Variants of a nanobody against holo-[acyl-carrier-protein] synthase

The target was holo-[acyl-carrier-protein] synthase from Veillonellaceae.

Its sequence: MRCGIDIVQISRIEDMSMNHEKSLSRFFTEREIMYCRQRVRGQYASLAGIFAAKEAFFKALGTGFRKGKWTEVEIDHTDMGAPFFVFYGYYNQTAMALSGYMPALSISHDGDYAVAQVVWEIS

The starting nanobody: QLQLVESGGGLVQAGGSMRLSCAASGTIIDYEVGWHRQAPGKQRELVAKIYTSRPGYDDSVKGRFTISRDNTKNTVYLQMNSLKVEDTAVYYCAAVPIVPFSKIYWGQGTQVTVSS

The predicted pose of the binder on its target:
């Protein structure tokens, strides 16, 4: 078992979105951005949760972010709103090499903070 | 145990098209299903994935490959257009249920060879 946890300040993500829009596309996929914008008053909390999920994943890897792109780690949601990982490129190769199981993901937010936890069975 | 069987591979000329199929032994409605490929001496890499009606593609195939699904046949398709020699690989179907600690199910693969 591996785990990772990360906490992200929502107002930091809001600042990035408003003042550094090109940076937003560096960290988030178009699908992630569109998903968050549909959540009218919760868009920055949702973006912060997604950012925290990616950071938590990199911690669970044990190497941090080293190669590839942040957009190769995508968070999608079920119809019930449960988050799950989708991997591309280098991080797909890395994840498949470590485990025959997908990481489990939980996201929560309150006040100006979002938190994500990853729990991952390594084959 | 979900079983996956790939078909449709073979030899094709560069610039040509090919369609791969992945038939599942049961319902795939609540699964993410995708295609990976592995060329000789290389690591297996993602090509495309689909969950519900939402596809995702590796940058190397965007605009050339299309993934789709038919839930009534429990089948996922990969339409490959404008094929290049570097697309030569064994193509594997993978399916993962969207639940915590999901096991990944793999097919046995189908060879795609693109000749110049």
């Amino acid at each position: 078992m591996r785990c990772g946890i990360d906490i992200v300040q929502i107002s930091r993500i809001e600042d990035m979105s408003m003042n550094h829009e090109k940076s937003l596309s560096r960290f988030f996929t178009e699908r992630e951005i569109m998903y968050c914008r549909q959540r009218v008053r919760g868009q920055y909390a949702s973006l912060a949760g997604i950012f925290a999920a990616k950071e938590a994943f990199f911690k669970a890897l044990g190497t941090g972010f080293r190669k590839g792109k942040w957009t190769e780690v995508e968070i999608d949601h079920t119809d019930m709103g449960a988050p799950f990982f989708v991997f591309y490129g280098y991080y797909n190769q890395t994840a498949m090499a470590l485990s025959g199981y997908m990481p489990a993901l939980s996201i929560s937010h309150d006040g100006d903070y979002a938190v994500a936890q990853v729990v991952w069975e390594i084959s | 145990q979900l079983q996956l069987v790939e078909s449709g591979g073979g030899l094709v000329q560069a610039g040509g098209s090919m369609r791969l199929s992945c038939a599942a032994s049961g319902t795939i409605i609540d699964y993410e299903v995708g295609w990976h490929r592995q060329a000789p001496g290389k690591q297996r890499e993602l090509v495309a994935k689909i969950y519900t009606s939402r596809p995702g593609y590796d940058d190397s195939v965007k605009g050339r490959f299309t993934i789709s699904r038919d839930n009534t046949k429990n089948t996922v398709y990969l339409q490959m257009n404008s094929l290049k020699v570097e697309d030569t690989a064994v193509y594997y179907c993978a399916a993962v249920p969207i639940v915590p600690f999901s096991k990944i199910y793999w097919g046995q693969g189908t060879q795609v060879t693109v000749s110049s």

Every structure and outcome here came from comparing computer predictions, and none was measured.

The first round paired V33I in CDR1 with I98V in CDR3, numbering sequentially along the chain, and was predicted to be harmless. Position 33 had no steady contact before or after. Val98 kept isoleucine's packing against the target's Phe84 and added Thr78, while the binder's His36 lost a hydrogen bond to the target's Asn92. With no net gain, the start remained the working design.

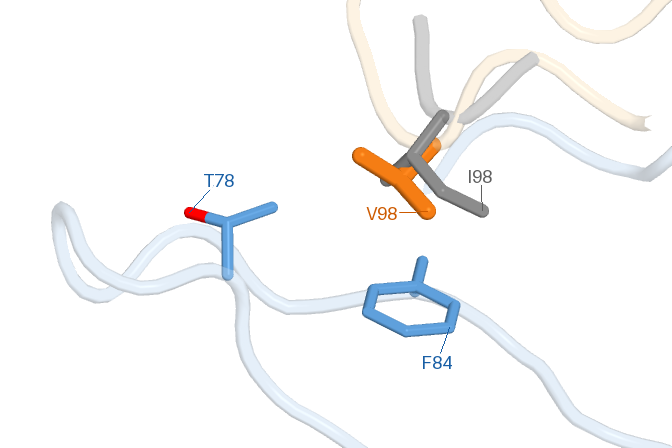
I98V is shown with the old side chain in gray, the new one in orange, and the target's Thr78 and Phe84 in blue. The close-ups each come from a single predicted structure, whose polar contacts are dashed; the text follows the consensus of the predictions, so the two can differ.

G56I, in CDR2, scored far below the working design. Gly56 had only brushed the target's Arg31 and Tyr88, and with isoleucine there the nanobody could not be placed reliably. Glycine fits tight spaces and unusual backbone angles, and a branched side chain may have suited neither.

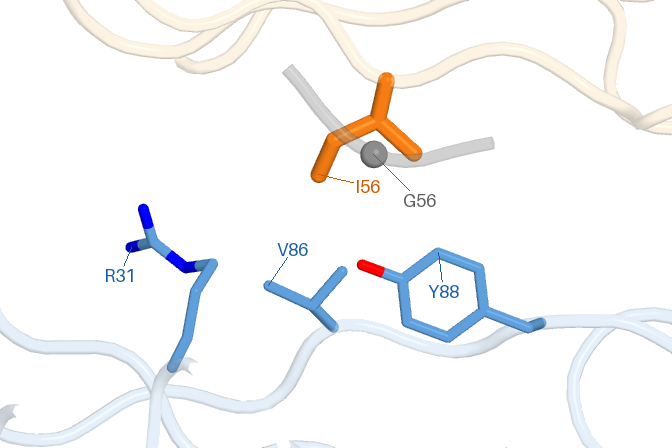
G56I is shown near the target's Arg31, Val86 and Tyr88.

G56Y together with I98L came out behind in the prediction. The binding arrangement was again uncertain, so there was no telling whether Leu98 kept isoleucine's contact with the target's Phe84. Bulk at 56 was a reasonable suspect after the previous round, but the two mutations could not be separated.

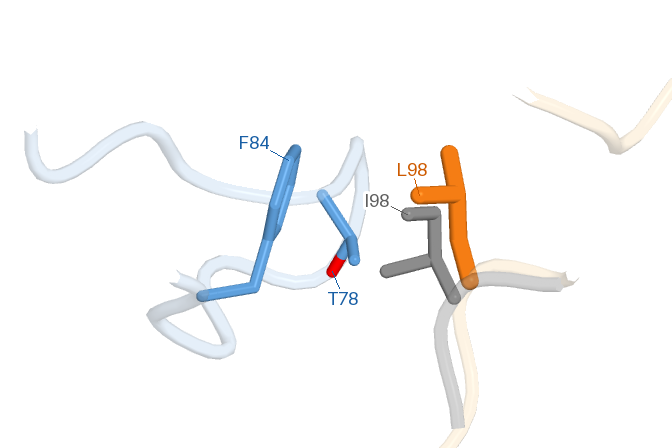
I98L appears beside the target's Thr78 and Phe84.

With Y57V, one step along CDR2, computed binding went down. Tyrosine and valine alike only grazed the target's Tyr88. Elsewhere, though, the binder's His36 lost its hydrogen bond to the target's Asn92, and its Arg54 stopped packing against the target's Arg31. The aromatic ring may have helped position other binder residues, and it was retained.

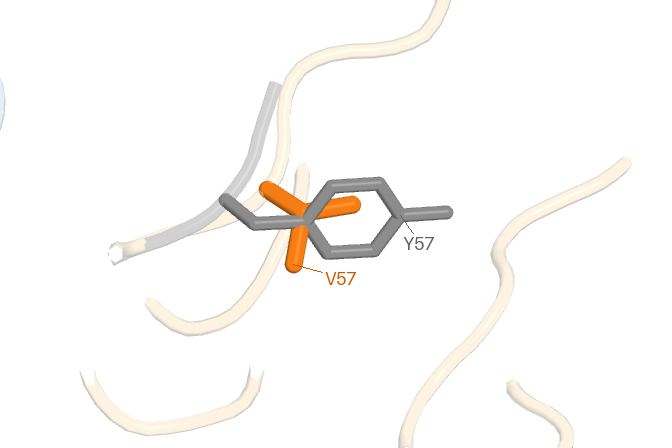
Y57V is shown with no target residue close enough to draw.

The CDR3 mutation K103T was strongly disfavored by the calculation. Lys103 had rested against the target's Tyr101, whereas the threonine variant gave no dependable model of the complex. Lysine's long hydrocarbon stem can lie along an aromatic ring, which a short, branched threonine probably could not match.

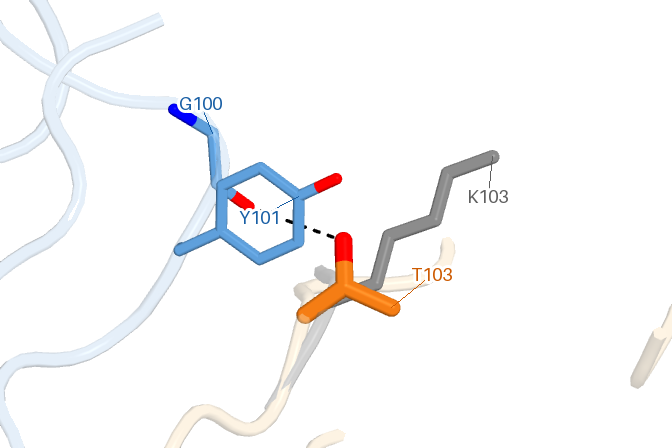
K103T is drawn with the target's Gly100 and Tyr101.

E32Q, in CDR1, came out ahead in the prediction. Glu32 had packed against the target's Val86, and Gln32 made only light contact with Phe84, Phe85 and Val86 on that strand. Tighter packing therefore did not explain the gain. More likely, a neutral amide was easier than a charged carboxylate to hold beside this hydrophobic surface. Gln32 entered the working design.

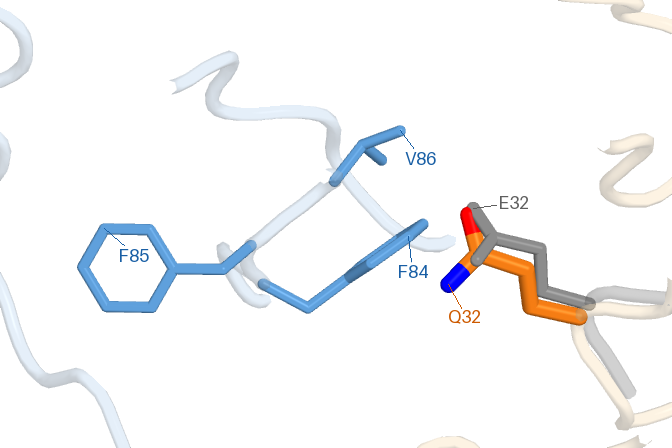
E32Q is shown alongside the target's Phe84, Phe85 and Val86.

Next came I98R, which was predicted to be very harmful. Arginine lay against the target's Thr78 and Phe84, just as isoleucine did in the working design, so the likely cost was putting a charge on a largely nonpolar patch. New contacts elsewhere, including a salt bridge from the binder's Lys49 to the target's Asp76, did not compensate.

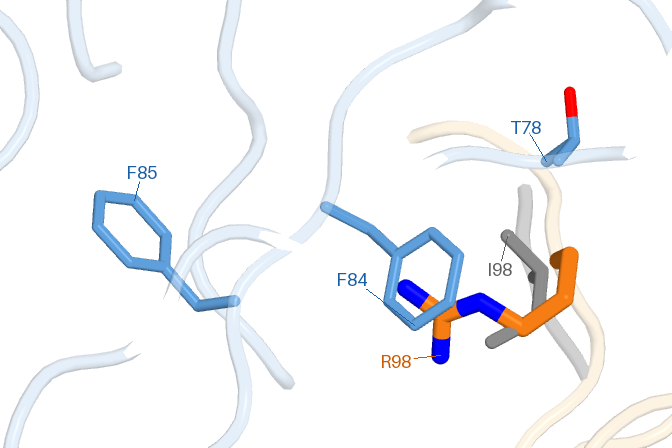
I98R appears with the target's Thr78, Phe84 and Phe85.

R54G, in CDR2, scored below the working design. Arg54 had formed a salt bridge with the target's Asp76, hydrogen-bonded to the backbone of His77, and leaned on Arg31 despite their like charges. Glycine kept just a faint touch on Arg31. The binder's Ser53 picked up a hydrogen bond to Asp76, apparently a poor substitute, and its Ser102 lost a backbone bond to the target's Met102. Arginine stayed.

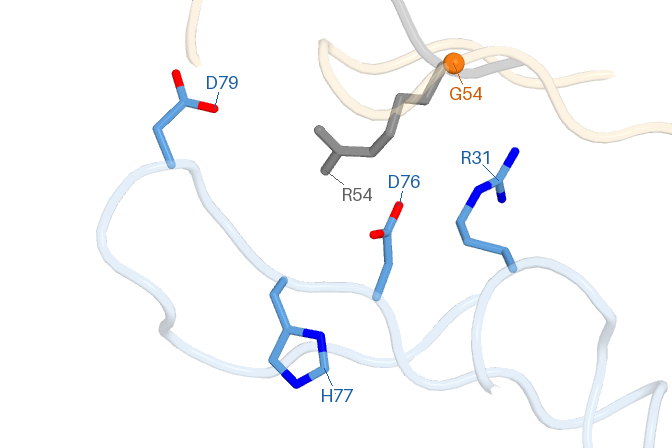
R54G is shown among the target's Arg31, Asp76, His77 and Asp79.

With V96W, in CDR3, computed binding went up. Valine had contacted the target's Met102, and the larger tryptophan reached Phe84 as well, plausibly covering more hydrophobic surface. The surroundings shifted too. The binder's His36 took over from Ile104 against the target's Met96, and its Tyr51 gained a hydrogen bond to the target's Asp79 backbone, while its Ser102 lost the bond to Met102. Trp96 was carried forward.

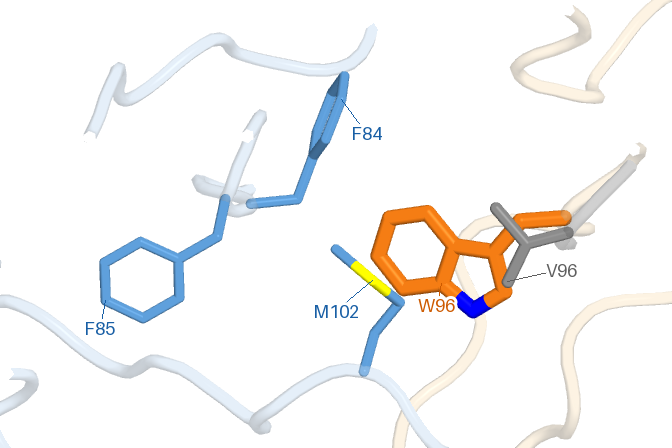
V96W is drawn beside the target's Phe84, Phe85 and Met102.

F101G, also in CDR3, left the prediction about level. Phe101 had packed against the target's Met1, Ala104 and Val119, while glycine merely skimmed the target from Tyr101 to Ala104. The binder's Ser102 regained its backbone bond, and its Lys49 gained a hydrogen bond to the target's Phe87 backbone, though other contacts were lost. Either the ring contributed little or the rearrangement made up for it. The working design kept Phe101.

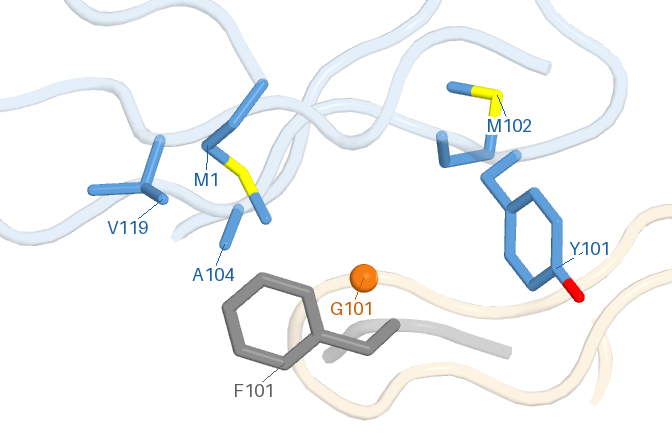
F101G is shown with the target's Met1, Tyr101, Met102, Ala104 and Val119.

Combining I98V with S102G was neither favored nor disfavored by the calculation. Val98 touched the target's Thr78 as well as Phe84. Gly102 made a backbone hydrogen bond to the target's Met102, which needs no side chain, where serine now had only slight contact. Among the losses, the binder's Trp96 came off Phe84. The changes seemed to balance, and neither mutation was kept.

## Problem details
Beginning at the line containing "R54G is shown", restate every line through the end of the material above exactly; omit the pictures.

## Expected answer
R54G is shown among the target's Arg31, Asp76, His77 and Asp79.

With V96W, in CDR3, computed binding went up. Valine had contacted the target's Met102, and the larger tryptophan reached Phe84 as well, plausibly covering more hydrophobic surface. The surroundings shifted too. The binder's His36 took over from Ile104 against the target's Met96, and its Tyr51 gained a hydrogen bond to the target's Asp79 backbone, while its Ser102 lost the bond to Met102. Trp96 was carried forward.

V96W is drawn beside the target's Phe84, Phe85 and Met102.

F101G, also in CDR3, left the prediction about level. Phe101 had packed against the target's Met1, Ala104 and Val119, while glycine merely skimmed the target from Tyr101 to Ala104. The binder's Ser102 regained its backbone bond, and its Lys49 gained a hydrogen bond to the target's Phe87 backbone, though other contacts were lost. Either the ring contributed little or the rearrangement made up for it. The working design kept Phe101.

F101G is shown with the target's Met1, Tyr101, Met102, Ala104 and Val119.

Combining I98V with S102G was neither favored nor disfavored by the calculation. Val98 touched the target's Thr78 as well as Phe84. Gly102 made a backbone hydrogen bond to the target's Met102, which needs no side chain, where serine now had only slight contact. Among the losses, the binder's Trp96 came off Phe84. The changes seemed to balance, and neither mutation was kept.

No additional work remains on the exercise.